The lesson in all this is that the only way firms will make themselves attractive in such a competitive market is to understand the individual clients.
FTSE 100 BANKS
In the last 10 years, Abbey National has acquired UK bank Cater Allen, finance house First National Group, UK insurance companies National Provisional and Scottish Mutual, and last month, train leasing company Portabrook.
FTSE ranking: 25
Market capitalisation: £11.7bn
Alliance & Leicester
The Alliance & Leicester prides itself on offering a diverse range of mortgage services second only to Abbey National. The company converted from a building society to a plc three years ago.
FTSE ranking: 89
Market capitalisation: £3.5bn
Bank of Scotland
The Bank of Scotland launched a hostile bid for NatWest Bank last year but failed.

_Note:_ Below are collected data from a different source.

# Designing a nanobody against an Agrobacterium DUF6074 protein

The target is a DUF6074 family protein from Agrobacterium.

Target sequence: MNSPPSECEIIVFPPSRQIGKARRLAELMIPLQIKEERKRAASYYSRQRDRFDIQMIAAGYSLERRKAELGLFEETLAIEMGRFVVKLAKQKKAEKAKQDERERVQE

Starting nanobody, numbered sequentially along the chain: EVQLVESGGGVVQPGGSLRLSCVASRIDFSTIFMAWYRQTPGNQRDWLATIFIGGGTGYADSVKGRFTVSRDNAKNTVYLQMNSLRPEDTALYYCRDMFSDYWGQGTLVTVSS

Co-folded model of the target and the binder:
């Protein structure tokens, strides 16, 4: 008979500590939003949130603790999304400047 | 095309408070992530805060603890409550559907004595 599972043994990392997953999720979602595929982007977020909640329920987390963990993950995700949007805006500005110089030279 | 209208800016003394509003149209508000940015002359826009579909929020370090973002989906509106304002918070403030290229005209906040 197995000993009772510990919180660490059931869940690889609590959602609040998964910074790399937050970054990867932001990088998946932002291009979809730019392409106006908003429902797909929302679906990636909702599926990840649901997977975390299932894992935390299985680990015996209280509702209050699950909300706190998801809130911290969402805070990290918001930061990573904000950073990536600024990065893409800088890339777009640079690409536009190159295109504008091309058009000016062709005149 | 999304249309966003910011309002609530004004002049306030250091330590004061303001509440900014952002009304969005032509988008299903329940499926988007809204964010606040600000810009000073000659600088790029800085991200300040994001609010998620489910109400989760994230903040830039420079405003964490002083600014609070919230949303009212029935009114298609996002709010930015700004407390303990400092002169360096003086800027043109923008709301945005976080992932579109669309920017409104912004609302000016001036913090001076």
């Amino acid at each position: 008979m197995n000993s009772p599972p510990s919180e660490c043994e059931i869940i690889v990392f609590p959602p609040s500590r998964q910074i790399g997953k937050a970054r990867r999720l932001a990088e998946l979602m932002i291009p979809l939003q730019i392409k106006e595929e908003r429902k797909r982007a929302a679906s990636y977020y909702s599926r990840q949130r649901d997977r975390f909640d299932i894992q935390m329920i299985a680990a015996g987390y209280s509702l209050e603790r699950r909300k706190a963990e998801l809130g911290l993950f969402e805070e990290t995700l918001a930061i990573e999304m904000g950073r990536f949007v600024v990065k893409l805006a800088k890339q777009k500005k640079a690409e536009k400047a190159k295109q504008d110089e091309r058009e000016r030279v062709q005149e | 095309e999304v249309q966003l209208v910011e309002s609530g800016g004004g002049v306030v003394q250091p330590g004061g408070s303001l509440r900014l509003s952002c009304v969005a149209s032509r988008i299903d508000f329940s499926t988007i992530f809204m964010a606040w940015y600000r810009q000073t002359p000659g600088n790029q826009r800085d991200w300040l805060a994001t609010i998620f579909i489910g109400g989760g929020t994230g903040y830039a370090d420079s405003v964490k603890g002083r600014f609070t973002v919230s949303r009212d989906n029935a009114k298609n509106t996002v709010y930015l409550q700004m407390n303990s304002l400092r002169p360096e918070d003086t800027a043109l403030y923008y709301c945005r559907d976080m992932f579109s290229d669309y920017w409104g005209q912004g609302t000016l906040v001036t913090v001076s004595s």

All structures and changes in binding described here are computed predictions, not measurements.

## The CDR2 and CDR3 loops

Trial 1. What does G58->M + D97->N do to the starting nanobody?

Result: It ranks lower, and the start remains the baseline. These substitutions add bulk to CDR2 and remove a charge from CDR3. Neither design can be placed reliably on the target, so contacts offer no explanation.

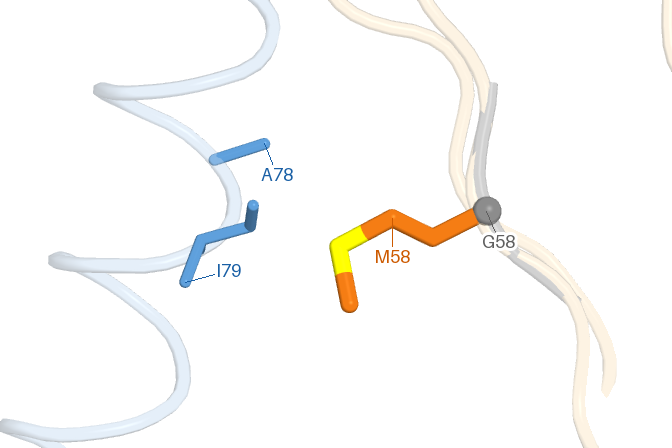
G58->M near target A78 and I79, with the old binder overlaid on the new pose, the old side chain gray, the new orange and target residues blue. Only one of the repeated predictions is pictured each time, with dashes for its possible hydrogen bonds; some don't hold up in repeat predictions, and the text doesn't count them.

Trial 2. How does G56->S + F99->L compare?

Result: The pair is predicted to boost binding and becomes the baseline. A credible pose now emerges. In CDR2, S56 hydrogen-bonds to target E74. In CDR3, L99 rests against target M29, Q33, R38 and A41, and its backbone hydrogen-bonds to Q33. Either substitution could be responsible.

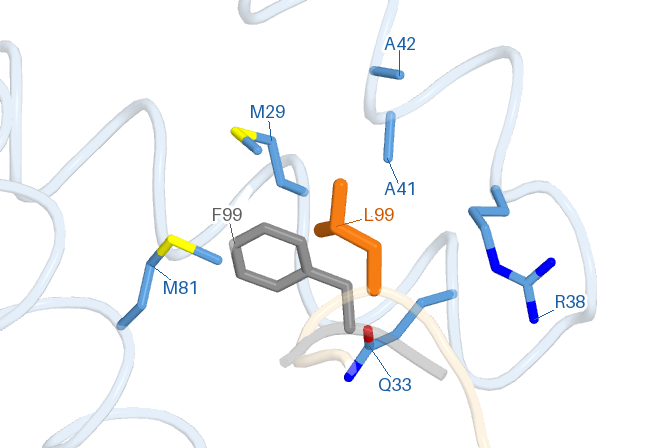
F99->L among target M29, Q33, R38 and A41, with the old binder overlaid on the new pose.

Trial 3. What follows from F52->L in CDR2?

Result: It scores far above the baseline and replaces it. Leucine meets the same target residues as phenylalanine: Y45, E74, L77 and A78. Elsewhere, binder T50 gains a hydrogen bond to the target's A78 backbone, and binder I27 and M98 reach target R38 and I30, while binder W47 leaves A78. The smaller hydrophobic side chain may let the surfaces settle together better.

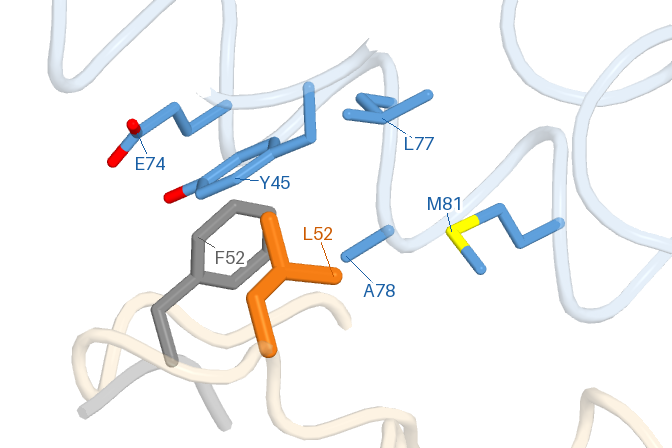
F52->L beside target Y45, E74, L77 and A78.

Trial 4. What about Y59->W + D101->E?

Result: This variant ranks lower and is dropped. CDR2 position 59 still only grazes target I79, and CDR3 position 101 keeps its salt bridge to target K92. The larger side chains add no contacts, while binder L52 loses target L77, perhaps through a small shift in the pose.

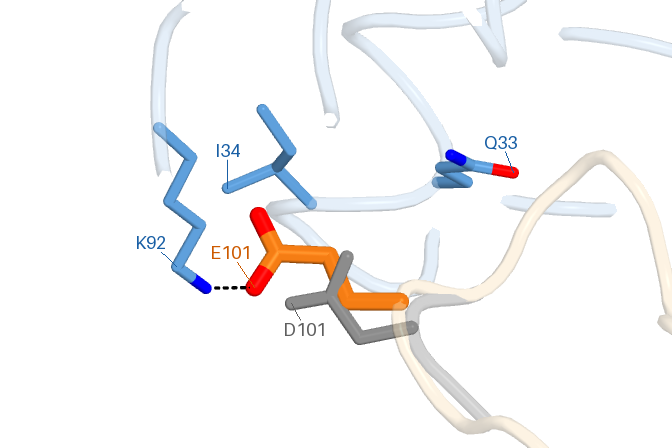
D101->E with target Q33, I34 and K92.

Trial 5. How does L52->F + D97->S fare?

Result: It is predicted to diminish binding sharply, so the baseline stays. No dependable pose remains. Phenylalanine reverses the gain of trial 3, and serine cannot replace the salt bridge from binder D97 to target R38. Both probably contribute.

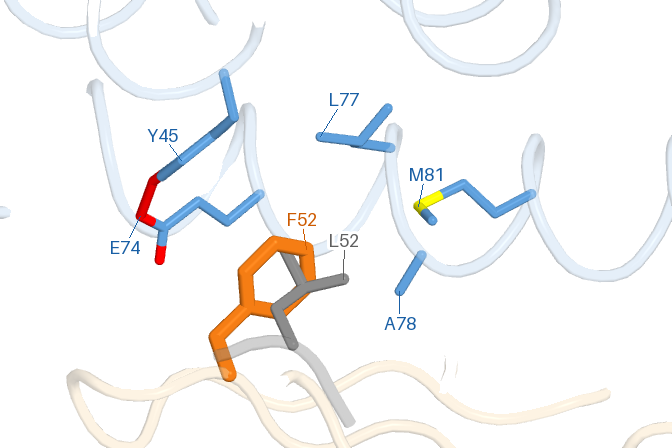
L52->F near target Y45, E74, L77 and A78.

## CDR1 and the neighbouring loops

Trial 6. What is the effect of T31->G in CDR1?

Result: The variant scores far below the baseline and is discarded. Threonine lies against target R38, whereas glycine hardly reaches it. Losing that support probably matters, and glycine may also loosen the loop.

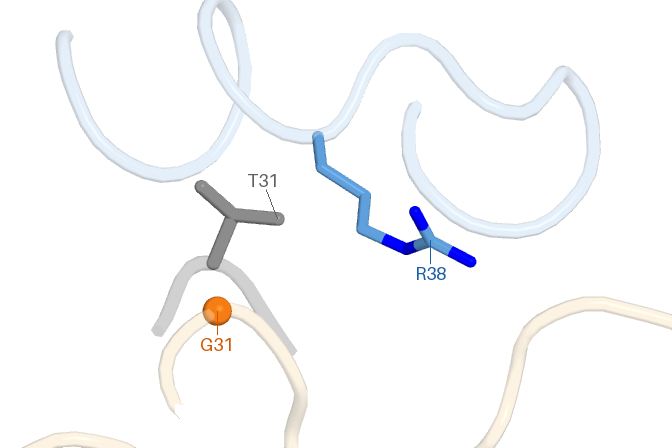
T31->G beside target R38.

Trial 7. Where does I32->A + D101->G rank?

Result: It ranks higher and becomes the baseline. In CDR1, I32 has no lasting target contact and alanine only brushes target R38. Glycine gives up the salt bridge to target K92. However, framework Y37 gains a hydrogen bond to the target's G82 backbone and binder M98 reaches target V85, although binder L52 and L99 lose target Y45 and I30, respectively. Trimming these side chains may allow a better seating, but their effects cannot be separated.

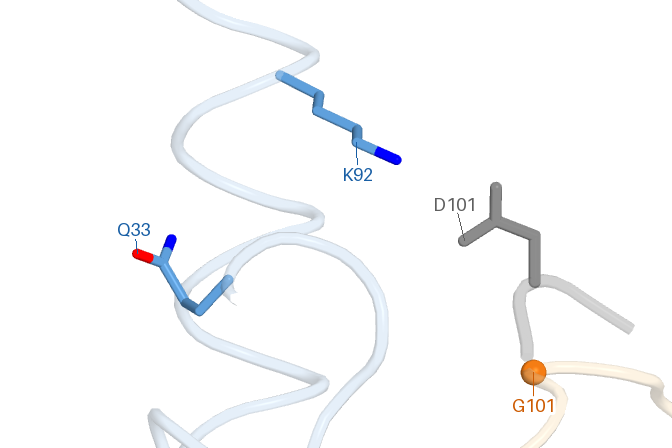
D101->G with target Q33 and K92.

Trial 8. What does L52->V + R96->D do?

Instead NatWest agreed to join forces with The Royal Bank of Scotland in a multi-billion pound merger earlier this year.
FTSE ranking: 38
Market capitalisation: £8bn
Barclays is undergoing a major overhaul of its external legal advisers. Last summer it slashed its corporate recovery panel from 13 to five, and this year it is revising its main panel of 11 firms and culling the number of firms it instructs on an ad hoc basis.
FTSE ranking: 12
Market capitalisation: £24.7bn
Halifax is about to launch an internet banking site. Last year it acquired rival Birmingham Midshires Building Society.
FTSE ranking: 23
Market capitalisation: £13.5bn
Has been on a buying spree over the past two years. In the last year it acquired the Republic New York Corporation and US company Safra Republic Holdings.
FTSE ranking: 5
Market capitalisation: £60bn
Lloyds TSB Group
Lloyds Bank merged with the Trustee Savings Bank in 1995 to form Lloyds TSB. Since then the bank has acquired Scottish Widows and Cheltenham & Gloucester building society.
FTSE ranking: 9
Market capitalisation: £36.2bn
National Westminster Bank and The Royal Bank of Scotland
The banks finally agreed to merge in February and will create one of the largest UK banks when the deal is completed later this year. Only The Royal Bank of Scotland listings are currently available. The newly-formed company’s ranking and market capitalisation is being reassessed.
FTSE ranking: 13
Market capitalisation: £22.3bn
The Woolwich bank cut staff numbers in its legal department, including four lawyers, from 32 to 12 at the end of last year. The bank has also been on an expansion drive in the last decade. It merged with the Town & Country Building Society and it acquired secured lending company First Plus.